Uso mengatakan, pihaknya telah menerbitkan pedoman penanganan sampah terkait pelaksanaan sebuah event sehingga penyelenggara event harus bisa mematuhinya.
Advertisement
Ekonomi Sirkular dalam Pengelolaan Sampah
"Pengelolaan sampah di event baik indoor atau outdoor, pedomannya sudah ada. Ada tim atau unit khusus untuk penanganan sampah event, baik pre, doing, maupun after event. Kalau event organizer besar sudah tersosialisasi terkait pedoman ini. Semoga bisa dipakai untuk semua event," jelasnya.
Ditambah lagi, lanjutnya, saat ini Indonesia tengah menuju ekonomi sirkular dalam pengelolaan sampah. Karena itu, pihaknya akan terus menyosialisasikan Peraturan Kementerian Lingkungan Hidup dan Kehutanan Nomor P.75/2019, khususnya tentang pengurangan sampah oleh produsen, termasuk ke industri pariwisata.
Analisis Kebijakan Ahli Madya Kemenparekraf, Muh.Nurdin, menambahkan, pengelolaan sampah pada sebuah event biasanya bekerja sama dengan bank-bank sampah setempat untuk mengatasi sampah yang dihasilkan selama penyelenggaraan event. Ia mengambil contoh pada penyelenggaraan Moto GP di Mandalika, Lombok, pada 2022.

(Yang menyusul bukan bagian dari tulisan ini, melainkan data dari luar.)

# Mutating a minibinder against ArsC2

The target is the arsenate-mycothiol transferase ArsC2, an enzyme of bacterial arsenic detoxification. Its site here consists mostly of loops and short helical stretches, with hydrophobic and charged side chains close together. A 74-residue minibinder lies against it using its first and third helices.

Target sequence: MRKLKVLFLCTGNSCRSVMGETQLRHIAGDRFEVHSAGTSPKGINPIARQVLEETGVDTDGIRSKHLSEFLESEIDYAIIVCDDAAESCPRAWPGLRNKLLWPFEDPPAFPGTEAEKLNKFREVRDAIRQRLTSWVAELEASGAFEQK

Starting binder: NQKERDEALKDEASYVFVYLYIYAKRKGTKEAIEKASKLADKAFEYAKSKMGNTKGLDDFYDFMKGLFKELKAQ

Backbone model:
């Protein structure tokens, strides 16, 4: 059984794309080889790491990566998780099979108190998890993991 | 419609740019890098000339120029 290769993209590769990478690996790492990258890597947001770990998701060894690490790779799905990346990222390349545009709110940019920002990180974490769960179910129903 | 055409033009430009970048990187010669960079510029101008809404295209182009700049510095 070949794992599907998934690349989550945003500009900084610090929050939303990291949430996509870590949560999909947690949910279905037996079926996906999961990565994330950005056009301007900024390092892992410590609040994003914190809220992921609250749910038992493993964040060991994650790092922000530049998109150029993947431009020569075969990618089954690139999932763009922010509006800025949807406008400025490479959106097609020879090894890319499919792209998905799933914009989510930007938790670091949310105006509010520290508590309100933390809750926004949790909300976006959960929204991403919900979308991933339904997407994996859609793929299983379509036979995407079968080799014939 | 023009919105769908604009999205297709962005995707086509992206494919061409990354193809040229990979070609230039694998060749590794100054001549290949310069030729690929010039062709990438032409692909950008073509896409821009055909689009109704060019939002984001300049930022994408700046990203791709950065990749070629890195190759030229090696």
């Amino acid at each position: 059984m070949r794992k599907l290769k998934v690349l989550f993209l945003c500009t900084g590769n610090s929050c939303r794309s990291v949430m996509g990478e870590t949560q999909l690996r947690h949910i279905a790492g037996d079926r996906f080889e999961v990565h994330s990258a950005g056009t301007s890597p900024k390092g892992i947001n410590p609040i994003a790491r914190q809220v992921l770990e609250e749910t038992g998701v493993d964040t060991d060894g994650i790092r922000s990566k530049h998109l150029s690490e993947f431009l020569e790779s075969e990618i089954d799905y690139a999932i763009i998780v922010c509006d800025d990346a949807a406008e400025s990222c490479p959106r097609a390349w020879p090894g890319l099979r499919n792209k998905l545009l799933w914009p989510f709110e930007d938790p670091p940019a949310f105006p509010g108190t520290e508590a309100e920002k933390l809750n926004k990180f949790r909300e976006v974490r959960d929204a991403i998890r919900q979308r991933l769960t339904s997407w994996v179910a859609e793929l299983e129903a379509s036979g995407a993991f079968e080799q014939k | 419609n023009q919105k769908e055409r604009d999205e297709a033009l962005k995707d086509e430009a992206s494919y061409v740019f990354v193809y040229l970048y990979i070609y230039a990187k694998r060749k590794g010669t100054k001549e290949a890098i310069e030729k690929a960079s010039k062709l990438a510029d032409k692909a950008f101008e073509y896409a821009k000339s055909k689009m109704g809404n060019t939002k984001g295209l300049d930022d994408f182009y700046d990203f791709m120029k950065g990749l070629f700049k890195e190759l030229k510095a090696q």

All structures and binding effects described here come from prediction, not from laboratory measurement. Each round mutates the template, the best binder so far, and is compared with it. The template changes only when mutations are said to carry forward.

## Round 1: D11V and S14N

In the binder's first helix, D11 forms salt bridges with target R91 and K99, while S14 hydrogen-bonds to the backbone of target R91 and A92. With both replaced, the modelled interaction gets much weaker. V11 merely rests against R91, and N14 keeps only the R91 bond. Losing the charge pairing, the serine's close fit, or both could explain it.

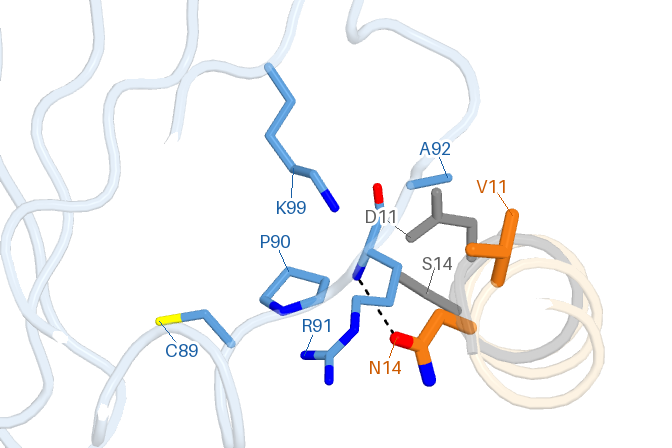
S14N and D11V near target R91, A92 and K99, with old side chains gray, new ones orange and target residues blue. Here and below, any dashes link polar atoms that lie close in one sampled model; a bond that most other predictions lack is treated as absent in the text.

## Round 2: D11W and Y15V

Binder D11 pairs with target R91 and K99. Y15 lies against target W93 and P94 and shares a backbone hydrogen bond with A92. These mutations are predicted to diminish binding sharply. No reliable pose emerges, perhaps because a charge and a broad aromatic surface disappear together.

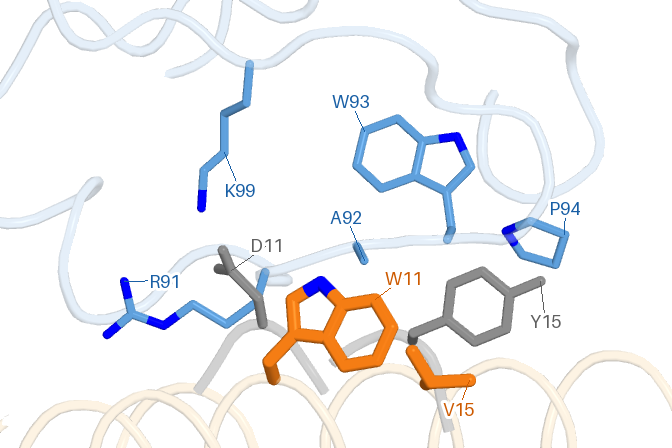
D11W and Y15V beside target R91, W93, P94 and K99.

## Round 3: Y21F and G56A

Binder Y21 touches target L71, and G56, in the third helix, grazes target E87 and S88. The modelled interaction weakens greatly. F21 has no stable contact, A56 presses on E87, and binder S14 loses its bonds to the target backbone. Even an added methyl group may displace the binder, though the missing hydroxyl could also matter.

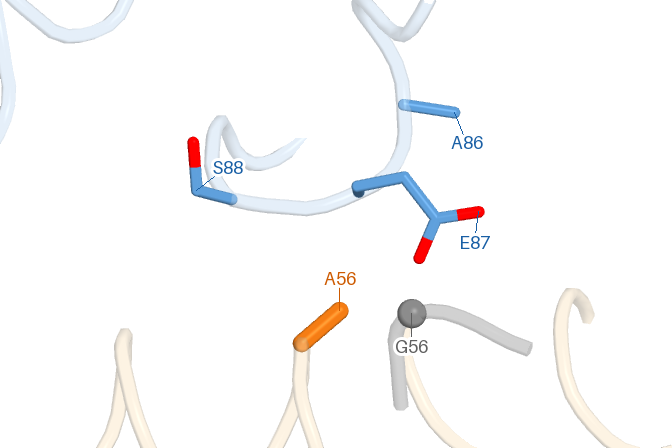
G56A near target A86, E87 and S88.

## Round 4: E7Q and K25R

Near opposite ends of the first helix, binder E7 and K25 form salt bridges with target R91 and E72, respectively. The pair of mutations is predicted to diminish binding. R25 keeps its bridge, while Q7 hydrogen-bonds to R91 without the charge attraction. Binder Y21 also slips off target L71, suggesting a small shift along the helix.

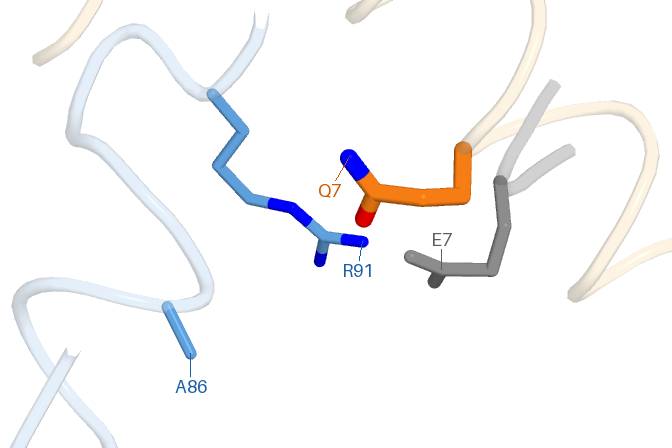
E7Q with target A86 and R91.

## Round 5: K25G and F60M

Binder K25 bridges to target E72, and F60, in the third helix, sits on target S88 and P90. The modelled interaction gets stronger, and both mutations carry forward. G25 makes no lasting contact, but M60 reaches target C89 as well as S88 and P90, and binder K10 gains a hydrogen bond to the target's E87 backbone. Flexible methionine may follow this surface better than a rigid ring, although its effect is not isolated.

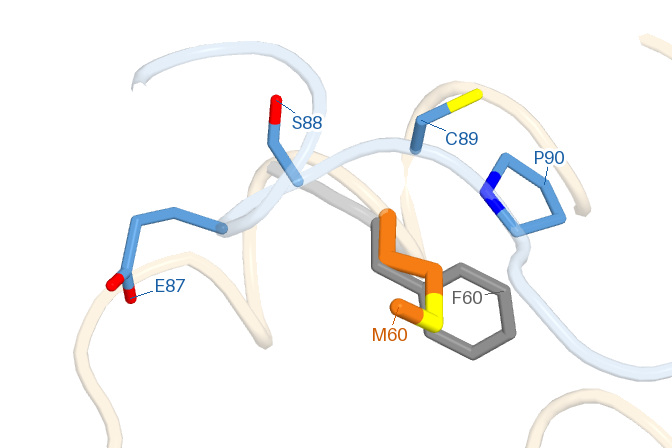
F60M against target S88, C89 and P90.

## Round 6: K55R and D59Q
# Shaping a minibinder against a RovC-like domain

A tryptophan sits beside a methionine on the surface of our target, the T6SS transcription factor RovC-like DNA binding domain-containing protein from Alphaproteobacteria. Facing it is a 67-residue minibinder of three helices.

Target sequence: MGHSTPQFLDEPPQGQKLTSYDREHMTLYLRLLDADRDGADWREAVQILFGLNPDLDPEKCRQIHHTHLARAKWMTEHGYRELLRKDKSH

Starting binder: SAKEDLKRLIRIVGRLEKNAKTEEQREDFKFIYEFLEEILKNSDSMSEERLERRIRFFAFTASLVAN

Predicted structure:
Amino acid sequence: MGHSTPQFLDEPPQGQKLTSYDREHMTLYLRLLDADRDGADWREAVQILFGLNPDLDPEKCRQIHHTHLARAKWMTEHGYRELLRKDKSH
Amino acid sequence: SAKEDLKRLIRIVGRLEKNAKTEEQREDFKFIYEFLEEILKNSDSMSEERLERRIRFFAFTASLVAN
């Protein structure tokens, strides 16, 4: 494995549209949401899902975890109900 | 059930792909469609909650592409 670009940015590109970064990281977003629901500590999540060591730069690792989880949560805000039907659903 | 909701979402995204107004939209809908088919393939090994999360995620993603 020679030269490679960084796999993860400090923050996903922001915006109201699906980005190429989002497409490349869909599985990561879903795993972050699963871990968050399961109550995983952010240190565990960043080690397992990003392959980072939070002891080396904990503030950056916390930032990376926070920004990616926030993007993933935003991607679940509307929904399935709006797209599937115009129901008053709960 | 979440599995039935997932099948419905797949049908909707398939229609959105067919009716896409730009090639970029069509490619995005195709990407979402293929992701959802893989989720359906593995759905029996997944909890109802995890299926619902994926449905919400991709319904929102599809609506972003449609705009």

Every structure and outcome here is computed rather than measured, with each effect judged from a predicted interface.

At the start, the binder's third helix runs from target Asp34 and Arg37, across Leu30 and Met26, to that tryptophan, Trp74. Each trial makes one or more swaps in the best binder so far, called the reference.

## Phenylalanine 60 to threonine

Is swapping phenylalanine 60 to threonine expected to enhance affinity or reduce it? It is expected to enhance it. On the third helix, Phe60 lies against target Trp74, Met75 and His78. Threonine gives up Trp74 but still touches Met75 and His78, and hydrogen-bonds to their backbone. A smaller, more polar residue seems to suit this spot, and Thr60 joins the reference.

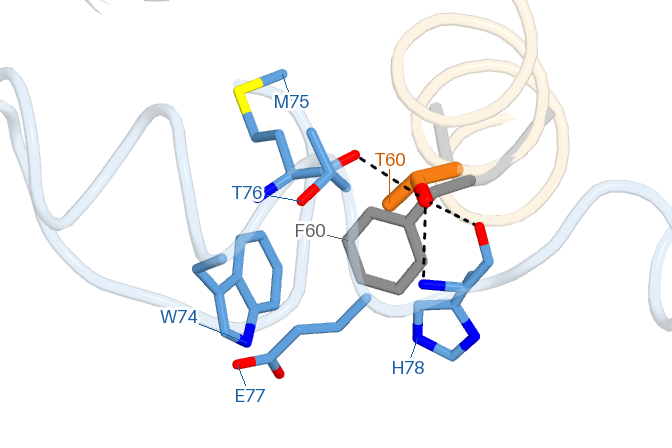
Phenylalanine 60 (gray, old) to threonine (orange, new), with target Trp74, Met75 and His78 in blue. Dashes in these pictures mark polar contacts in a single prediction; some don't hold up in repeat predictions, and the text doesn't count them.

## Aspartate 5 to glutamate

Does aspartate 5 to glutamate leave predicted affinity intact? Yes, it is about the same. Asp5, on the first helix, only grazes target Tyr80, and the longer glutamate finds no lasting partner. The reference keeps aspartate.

Penanganan sampah pada event yang diikoordinasikan oleh Kemenko Marves itu melibatkan Bank Sampah setempat. "Setelah selesai acara, sampah bersih dan terpilah. Ini perlu sosialisasi bagaimana pengelolaan sampah setelah event," kata Nurdin.
Sampah di Destinasi Wisata
Nurdin menyebut komitmen itu tidak akan sulit dilakukan, mengingat Kemenparekraf dan KLHK telah menyusun petunjuk teknis. Mereka juga mendampingi pengelolaan sampah, di tujuh destinasi wisata, yakni Danau Toba, Borobudur, Banyuwangi, Bali, Lombok, Labuan Bajo, dan Likupang.
Pembicara lain, Packaging Circularity Senior Manager Danone Indonesia, Jeffri Ricardo, menyatakan, penanganan sampah di destinasi wisata harus mendapat perhatian semua pihak. Caranya dengan menyediakan infrastruktur, mengedukasi pelaku usaha dan masyarakat setempat. "Penghasil sampah di destinasi wisata itu salah satunya turis. Data menyebutkan, turis membawa 3,5 kilogram sampah per kapita," ungkap Jeffri.
Danone Indonesia, sudah dan sedang menggulirkan program untuk menangani sampah yakni Bijak berplastik. Langkah nyata dalam program itu antara lain mendesain kemasan produk yang ramah lingkungan, membuat inisiatif daur ulang sampah, kolaborasi dengan mitra bisnis untuk praktek berkelanjutan, dan mengedukasi masyarakat.
Di Bali misalnya, mereka memperkenalkan kemasan cube dengan label emboss, yang mudah didaur ulang, menggunakan botol kaca, juga menggunakan kemasan 100 persen botol plastik daur ulang.